One of her shoulders lifted nonchalantly. “I should have followed it fifteen years ago.”
Fifteen years ago, he was still in middle school. He chuckled at the thought.
“What’s so funny?”
“You just kinda…brought home our age difference.”
“Oh.” She laid a strip of bacon in the skillet, where it sizzled angrily. “I hate to even ask how old you are.”
“So don’t. I’ll tell you. I’m twenty-eight.”
She laughed out the word “Jesus,” giving it several more syllables than it contained. “Well, Ian, I hope you don’t mind being with an older woman.”
“As long as you don’t mind being with a younger man.”
“After tonight, I might rob the cradle from now on.”
He could damn sure say, for his part, he didn’t mind being robbed from the cradle. Not if she was the one doing the robbing. “I know I’m not supposed to ask…” he began, dangling the invitation for her to fess up.
She gave him a sultry glance over her shoulder. “So don’t. Only, I won’t tell you.”
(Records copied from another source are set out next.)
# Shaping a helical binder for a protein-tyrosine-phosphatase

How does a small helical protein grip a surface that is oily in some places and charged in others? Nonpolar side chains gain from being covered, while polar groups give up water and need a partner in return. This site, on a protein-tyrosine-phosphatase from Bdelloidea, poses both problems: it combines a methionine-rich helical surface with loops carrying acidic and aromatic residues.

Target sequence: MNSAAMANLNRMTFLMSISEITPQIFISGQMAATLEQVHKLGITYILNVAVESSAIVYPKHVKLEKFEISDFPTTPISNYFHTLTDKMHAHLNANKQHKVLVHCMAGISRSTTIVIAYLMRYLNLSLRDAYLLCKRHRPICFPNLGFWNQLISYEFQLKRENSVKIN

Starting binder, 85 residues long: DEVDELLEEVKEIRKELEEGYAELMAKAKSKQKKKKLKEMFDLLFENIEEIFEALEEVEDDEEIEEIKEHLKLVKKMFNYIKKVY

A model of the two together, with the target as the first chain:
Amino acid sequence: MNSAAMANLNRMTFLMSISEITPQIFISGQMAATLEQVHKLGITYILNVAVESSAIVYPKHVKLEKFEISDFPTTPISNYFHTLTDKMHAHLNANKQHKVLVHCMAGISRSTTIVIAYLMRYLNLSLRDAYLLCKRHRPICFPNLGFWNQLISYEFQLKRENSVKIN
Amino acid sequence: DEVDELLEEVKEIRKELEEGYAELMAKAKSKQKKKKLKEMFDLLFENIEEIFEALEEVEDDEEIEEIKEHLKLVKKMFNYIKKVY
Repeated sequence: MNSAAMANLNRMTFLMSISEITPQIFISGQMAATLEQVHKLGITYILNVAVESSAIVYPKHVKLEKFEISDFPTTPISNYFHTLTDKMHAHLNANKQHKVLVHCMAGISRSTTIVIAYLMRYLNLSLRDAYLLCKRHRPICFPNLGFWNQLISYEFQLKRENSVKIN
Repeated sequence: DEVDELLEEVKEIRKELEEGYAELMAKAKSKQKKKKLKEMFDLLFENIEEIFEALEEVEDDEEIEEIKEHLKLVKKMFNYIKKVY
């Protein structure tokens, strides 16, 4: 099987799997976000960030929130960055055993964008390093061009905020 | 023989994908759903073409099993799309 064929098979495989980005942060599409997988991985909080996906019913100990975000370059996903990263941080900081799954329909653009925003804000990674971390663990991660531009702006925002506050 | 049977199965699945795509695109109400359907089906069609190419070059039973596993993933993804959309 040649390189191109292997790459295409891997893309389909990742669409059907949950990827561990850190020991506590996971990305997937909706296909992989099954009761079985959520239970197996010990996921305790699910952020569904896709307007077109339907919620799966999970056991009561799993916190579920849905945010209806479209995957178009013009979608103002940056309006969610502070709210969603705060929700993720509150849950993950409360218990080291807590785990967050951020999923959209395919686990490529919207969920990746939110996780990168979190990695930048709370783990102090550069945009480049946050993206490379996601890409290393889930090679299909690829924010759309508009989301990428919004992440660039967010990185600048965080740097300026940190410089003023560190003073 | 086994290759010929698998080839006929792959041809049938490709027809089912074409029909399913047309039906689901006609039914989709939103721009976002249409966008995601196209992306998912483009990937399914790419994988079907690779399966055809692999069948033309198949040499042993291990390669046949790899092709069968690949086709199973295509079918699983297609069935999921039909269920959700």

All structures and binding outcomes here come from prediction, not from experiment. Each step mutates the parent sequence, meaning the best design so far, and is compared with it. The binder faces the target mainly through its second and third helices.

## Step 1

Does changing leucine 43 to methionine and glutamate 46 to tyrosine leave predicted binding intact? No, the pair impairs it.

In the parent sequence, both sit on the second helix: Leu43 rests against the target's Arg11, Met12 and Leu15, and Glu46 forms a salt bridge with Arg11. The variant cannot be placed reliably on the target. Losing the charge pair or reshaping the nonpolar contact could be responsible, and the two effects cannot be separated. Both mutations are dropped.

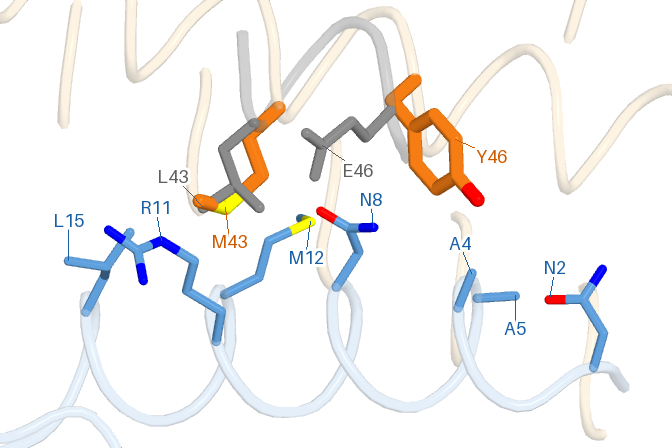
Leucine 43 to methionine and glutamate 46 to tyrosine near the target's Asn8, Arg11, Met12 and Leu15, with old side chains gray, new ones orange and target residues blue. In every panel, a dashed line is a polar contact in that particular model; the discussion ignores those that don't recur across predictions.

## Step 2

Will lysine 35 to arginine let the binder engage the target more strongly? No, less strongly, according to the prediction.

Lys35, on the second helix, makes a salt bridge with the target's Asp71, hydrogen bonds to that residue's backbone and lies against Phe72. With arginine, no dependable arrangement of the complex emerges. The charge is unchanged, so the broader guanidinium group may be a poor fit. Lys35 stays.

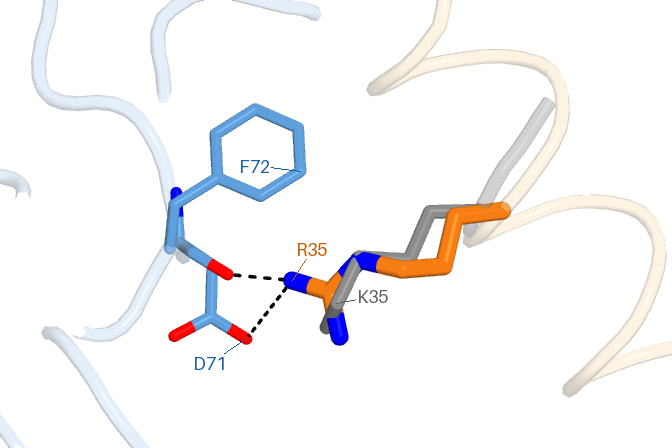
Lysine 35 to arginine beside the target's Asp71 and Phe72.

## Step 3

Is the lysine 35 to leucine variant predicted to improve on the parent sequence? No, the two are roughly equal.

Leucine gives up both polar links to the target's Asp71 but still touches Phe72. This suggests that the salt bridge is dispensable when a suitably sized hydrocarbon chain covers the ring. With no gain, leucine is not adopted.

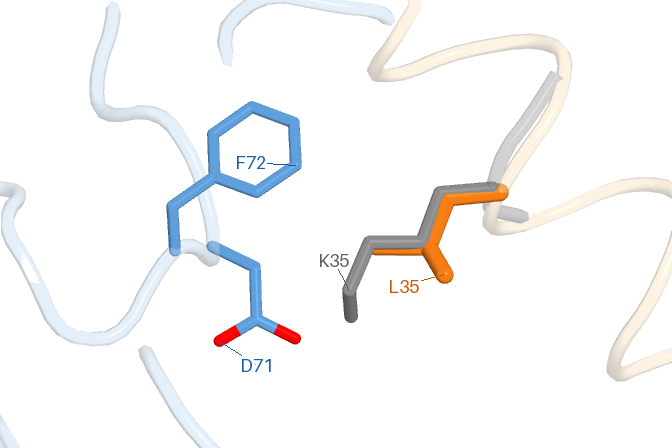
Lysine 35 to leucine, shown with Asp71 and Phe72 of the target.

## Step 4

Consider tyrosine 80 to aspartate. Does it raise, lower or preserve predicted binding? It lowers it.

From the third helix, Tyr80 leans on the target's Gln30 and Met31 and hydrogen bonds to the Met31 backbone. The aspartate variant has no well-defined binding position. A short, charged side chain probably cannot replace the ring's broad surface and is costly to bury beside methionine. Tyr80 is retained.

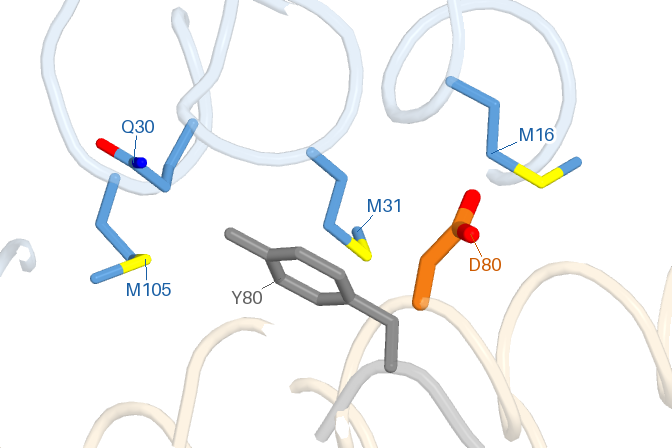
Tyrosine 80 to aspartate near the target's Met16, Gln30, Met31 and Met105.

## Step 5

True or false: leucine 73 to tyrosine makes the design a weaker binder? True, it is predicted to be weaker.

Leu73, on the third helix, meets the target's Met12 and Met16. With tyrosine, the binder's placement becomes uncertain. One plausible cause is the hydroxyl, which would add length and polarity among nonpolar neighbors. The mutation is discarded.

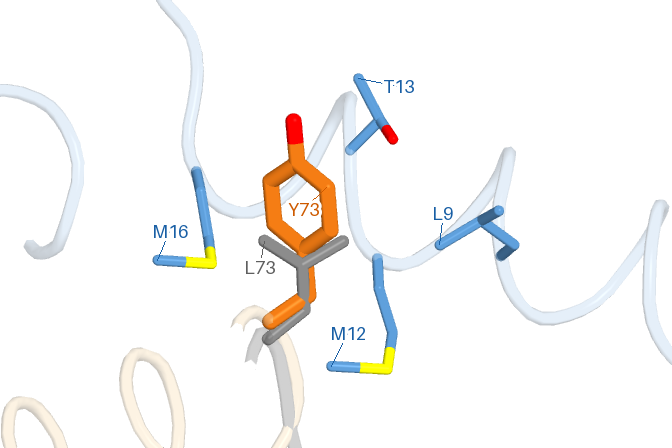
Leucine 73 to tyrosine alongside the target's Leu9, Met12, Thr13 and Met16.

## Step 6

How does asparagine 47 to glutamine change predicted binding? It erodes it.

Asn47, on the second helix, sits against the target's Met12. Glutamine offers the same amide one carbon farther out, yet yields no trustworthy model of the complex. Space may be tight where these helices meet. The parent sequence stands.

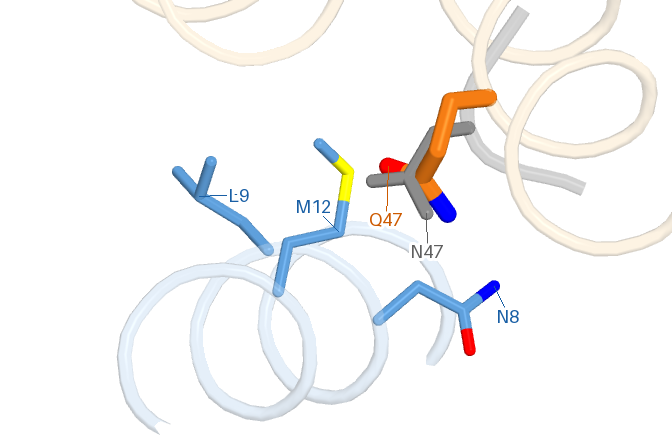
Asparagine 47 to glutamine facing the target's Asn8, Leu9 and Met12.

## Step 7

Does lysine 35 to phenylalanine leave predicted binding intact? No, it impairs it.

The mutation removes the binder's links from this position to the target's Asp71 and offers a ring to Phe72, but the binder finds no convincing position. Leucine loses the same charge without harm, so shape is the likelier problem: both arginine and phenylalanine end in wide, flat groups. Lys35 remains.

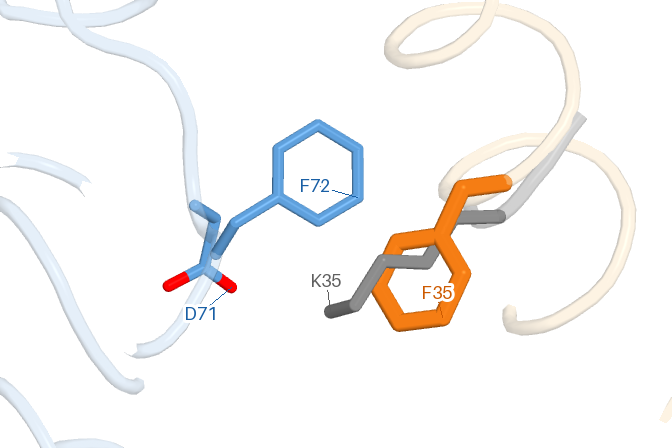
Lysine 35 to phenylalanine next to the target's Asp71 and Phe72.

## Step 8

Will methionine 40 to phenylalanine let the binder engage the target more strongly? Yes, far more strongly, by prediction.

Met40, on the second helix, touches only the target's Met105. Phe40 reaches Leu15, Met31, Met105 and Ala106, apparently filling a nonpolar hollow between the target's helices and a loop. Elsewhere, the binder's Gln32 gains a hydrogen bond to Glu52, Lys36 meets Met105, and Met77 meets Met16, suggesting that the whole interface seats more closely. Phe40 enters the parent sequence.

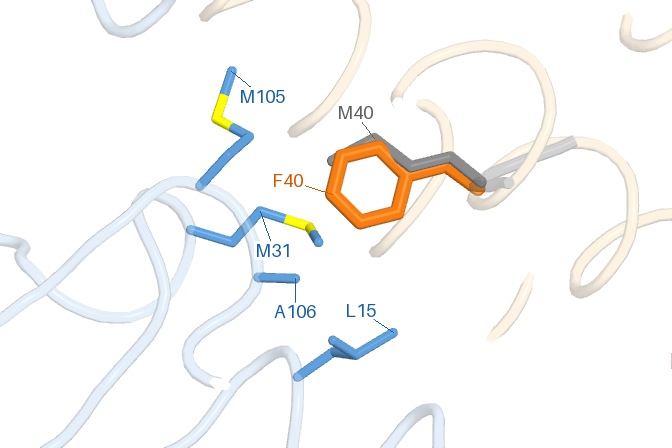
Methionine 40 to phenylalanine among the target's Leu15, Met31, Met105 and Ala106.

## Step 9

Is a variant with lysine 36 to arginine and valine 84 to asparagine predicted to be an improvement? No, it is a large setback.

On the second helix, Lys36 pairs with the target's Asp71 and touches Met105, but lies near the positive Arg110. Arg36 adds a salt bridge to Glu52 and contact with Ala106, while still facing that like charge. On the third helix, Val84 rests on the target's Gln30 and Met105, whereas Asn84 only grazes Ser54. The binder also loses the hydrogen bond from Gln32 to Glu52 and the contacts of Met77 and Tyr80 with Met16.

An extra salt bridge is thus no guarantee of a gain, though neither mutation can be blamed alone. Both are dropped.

“I’ll just find out from your brother,” he teased.
“He’ll want to know why you’re interested.”
“Maybe I’ll tell him.”
“Right. As hard as I had to work to get you here because you’re so scared of him? I don’t think so.”
“I’m not scared of him, dammit, and I’ll let you in on a little secret. You really didn’t have to work that hard to get me here.”
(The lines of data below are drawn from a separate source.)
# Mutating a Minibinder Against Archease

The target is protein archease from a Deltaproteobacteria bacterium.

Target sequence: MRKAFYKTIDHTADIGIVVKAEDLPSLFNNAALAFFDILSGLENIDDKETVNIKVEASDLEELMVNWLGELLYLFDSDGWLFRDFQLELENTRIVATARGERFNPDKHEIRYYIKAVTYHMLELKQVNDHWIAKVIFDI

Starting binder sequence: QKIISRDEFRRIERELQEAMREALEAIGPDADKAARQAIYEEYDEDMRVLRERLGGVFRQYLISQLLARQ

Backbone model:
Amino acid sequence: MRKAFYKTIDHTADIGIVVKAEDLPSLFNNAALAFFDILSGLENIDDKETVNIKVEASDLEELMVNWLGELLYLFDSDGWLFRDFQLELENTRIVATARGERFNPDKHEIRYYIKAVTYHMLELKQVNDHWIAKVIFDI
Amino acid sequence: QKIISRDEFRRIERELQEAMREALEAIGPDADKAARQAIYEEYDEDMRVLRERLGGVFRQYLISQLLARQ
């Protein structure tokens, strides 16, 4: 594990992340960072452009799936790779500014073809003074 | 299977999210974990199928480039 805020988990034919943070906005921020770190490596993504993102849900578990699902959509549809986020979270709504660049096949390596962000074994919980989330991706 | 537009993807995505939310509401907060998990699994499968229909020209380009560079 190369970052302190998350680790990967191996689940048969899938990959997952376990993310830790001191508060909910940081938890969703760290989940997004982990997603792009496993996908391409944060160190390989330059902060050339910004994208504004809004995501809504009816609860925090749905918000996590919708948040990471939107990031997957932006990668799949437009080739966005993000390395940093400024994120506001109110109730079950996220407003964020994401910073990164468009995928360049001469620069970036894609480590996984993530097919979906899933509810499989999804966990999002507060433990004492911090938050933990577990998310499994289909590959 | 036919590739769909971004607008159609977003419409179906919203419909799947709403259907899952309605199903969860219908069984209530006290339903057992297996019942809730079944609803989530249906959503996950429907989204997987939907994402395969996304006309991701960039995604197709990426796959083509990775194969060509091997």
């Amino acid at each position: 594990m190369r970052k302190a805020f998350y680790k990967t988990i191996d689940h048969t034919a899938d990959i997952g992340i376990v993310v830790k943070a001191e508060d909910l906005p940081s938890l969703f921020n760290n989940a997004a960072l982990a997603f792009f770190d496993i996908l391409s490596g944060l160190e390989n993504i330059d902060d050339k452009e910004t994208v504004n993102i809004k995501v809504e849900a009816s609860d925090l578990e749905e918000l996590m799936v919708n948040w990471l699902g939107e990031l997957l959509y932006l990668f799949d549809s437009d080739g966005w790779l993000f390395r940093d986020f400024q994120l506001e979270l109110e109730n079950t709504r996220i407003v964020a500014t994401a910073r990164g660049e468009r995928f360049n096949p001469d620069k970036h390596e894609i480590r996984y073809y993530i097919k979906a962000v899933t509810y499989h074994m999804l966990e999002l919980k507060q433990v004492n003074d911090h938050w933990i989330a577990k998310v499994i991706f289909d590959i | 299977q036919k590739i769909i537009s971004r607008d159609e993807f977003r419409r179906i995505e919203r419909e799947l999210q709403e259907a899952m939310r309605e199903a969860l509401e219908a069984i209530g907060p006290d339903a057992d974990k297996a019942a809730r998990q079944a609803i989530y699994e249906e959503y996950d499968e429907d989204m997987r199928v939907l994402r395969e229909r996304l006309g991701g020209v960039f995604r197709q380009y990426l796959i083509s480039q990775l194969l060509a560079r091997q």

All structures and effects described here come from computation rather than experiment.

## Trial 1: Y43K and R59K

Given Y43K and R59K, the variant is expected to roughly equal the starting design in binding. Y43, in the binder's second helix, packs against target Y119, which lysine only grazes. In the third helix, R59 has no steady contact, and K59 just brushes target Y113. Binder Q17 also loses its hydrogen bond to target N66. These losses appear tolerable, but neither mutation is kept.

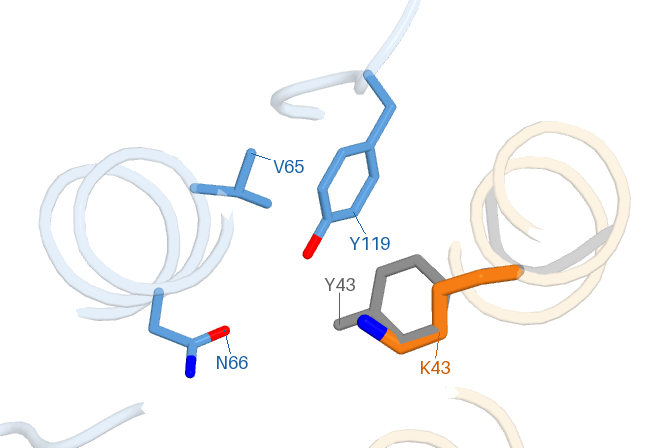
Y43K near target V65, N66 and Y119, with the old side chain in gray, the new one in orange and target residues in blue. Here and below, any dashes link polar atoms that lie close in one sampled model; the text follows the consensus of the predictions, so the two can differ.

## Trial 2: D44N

“Well. It felt like I did.” He could hear the smile in her voice, and it was impossible not to answer it with one of his own.
“Sorry about that.”
“So then, why did you play so hard to get?” Gabby continued her task, laying a couple more pieces in the skillet. He finished the tomato and started on the lettuce in the time it took him to formulate an answer.
It was complicated. He’d only ten seconds ago had the thought that he didn’t care about being used…at least not for sex. On a deeper level, though, something inside him ached. He recalled sitting in the bar and feeling like he was the prey and she the predator. He’d spent too much of his life that way. He’d worked too hard to escape it all. Any little reminder could send him spinning back mentally, and that was the one thing he tried to avoid at all costs. The less he thought about his past, the better.
But a beautiful woman coming on strong wasn’t enough to make that happen. There was more to it than that.
“You seem like a go-getter. I guess I wanted to see how hard you’d work to get me.” It wasn’t the truth, but it sounded like a good substitute. It might placate her.
“You like throwing down a challenge, then?”
“Maybe.”
“I guess I like a challenge.”
“Given your chosen profession, I’m not surprised.”
They created idle chitchat while they finished food prep and eventually sat down on the barstools at the counter to eat. He marveled that Gabriella Ross could look sexy as hell just eating a BLT. There was simply something about a woman who enjoyed her food, and she obviously did.
“I was starving,” she said finally, wiping her mouth with one of the napkins he’d put out. “And I haven’t had one of those in ages. Thanks for bringing up bacon.”
He chuckled and started on his second. “You’re welcome.”
“Tell me about yourself.”
Caught with a mouthful, he struggled to swallow quickly and shrugged. “What do you want to know?”
“Let’s start basic. Full name?”
“Bastian Anderson Rhodes.”
“Oh!” She laughed. “That’s…thorough. I guess I have to give up my middle name now too.”
“If you want. I don’t require it or anything.”
She smiled. “I don’t mind. It’s—” She said something that sounded foreign and beautiful and that he could never hope to pronounce. “But that’s Irene to you. It’s Italian. From my grandmother.”